According to the study, published in February in Oikos, a highly respected scientific journal, the more beer a scientist drinks, the less likely the scientist is to publish a paper or to have a paper cited by another researcher, a measure of a paper’s quality and importance.The piece doesn't go very far in exploring what's actually going on here:
The results were not, however, a matter of a few scientists having had too many brews to be able to stumble back to the lab. Publication did not simply drop off among the heaviest drinkers. Instead, scientific performance steadily declined with increasing beer consumption across the board, from scientists who primly sip at two or three beers over a year to the sort who average knocking back more than two a day.
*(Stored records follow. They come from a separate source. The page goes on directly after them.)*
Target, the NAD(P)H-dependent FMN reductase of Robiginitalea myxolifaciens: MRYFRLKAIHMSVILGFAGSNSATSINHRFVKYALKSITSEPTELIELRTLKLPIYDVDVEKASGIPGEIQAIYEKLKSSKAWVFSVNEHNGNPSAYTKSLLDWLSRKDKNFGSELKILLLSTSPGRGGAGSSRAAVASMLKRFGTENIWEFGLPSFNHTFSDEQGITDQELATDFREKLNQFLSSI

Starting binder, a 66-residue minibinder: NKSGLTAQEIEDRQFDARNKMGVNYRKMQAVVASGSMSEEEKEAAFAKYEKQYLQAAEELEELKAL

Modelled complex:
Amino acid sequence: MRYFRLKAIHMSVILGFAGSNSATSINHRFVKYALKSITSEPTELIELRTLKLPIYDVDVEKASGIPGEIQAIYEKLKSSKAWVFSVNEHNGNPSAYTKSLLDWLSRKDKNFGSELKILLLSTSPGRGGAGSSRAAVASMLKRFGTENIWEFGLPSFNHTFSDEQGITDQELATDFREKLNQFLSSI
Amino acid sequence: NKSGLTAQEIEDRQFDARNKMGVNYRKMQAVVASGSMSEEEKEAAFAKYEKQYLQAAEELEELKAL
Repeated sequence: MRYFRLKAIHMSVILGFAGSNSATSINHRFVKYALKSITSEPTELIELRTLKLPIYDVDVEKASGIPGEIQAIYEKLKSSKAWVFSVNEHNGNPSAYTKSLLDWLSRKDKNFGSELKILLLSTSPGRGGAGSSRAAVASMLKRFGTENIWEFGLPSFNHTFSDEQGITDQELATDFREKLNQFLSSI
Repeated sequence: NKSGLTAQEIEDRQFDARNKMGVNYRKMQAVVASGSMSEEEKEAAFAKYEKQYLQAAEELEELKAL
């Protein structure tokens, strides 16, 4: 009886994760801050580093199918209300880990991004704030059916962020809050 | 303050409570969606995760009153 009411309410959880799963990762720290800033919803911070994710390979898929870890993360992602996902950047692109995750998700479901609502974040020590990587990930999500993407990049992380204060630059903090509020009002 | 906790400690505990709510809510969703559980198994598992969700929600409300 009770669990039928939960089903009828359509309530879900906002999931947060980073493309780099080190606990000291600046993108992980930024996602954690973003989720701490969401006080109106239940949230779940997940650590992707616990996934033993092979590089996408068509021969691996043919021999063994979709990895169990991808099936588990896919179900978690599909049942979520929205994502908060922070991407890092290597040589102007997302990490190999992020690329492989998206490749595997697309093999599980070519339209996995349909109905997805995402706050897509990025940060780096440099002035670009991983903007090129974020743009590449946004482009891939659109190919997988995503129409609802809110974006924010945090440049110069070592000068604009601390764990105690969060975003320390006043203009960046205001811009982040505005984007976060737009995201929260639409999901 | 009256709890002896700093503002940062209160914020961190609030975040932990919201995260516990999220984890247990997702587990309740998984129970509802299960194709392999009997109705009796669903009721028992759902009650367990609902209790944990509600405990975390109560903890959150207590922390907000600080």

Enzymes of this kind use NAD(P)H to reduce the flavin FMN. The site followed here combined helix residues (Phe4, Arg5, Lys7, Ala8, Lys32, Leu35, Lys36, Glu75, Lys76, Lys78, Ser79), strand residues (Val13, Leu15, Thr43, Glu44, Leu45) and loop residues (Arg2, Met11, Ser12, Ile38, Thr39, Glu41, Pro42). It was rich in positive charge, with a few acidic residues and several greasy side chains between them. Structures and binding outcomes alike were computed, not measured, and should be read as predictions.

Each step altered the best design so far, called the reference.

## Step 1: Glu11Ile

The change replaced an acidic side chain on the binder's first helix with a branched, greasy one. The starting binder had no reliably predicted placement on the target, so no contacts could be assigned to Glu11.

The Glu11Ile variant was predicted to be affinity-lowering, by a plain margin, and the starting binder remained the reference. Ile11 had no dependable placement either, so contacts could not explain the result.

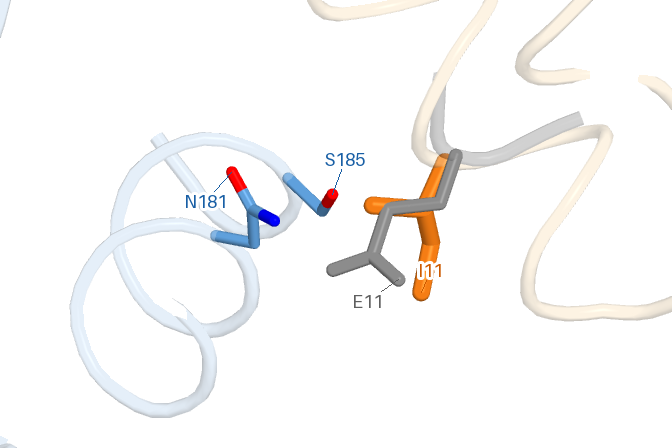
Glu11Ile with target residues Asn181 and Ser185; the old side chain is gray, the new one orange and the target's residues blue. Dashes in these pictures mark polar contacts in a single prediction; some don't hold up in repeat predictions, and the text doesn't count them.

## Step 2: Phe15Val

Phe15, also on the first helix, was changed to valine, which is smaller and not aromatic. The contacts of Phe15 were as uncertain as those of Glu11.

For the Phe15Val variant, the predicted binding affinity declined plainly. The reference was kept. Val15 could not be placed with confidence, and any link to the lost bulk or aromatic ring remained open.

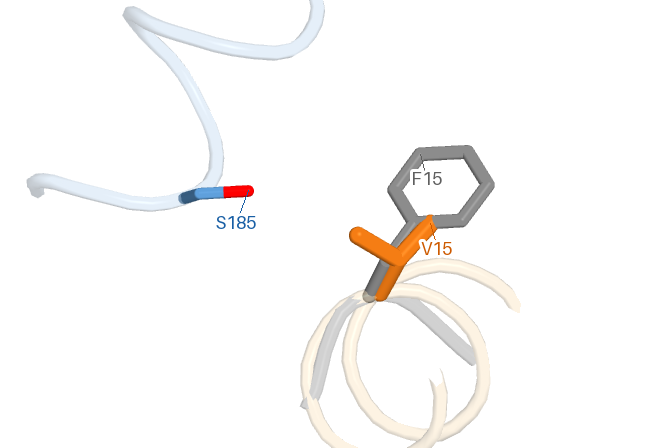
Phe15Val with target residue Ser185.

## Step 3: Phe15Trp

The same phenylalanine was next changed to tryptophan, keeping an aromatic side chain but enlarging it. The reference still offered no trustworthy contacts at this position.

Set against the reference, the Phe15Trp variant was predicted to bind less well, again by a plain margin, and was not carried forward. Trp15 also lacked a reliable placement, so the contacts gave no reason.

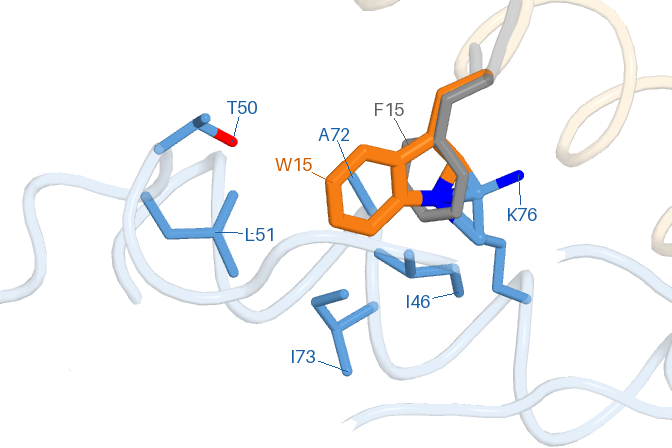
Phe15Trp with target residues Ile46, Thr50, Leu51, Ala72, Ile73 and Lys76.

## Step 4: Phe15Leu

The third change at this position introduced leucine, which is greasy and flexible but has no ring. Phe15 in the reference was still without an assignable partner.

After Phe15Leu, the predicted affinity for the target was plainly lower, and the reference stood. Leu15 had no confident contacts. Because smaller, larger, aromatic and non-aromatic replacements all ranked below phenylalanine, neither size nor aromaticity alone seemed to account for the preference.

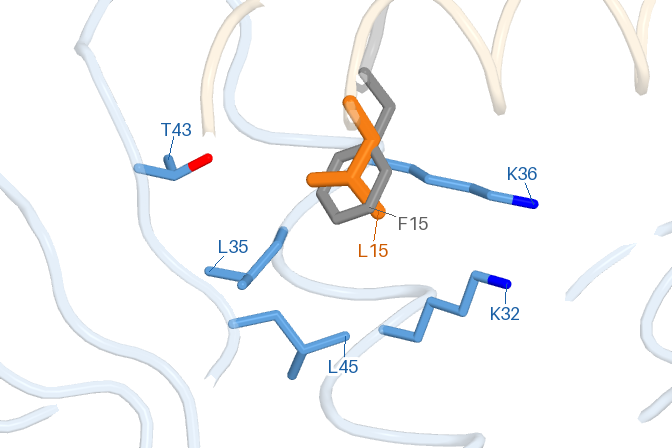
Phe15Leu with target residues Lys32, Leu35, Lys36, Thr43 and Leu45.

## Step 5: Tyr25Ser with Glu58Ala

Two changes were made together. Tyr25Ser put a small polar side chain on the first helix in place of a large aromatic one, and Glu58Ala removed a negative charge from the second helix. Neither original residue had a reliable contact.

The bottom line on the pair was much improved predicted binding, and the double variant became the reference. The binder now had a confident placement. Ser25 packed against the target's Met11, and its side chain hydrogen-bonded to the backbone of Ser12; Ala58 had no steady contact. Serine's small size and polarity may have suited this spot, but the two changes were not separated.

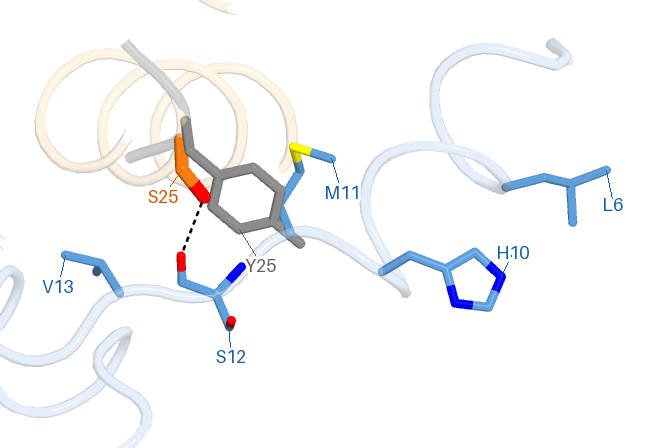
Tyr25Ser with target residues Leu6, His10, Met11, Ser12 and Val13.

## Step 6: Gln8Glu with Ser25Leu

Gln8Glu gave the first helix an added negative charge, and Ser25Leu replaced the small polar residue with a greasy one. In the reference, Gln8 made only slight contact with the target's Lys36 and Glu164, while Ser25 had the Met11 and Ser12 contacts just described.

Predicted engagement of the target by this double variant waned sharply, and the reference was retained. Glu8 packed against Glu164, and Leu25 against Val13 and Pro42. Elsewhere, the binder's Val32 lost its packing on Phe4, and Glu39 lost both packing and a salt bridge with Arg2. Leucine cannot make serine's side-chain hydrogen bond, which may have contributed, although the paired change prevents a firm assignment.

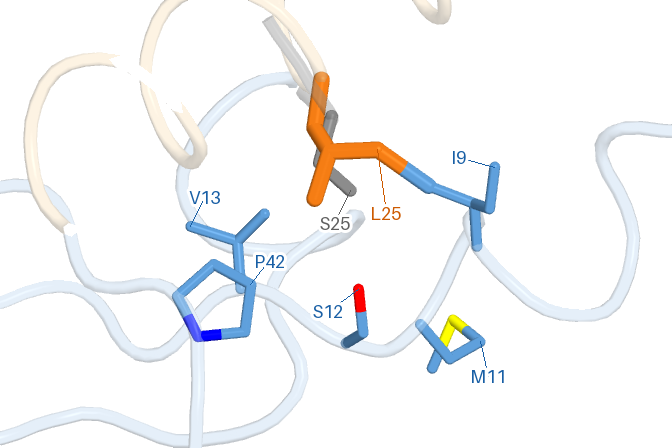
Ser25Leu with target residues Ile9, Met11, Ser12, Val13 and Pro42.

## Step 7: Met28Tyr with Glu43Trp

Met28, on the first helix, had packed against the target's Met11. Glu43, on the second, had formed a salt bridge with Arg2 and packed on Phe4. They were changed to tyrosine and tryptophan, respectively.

More important, as Dr. Grim pointed out, the study documents a correlation between beer drinking and scientific performance without explaining any correlation. That leaves open the possibility that it is not beer drinking that causes poor scientific performance, but just the opposite.Yup, it's leading to the drown-your-sorrows scenario. Now, our library subscription doesn't allow electronic access to the current year's of Oikos (an ecology journal) so I can't read the full piece right now, but here's the ref, in case you're luckier or heading to the library:
Grim, Tomáš. 2008. A possible role of social activity to explain differences in publication output among ecologists. Oikos 117, 3. 321-480.The title already suggests what most readers will have jumped to by now: This could easily be a real correlation, but a very indirect one. The NYT article aims to sell papers, so plays up the basically impossible view that beer drinking causes scientists to be less successful or that the lack of success causes more beer drinking. We have precious little understanding of the broader correlates of beer drinking and of scientific success. "Social activity" is a natural link to look into … more/less time in the lab, for example, likely correlates with both beer consumption and scientific success.
My thirst doesn't begin to compare with Grim's, but his sentiments sound pretty good:
In spite of his study, Dr. Grim, who said he would on occasion enjoy more than 12 beers in a night, is not on a campaign to decrease beer drinking among scientists. Why not? His answer: “I like it.”Mostly, I'm eager to hear what the Beer Drinking Scientists have to say about this.* I hope Grim gets an honorary membership or something.
*Granted, that blog hasn't had a post in almost a year, but surely they'll shake off the cobwebs and respond to this news.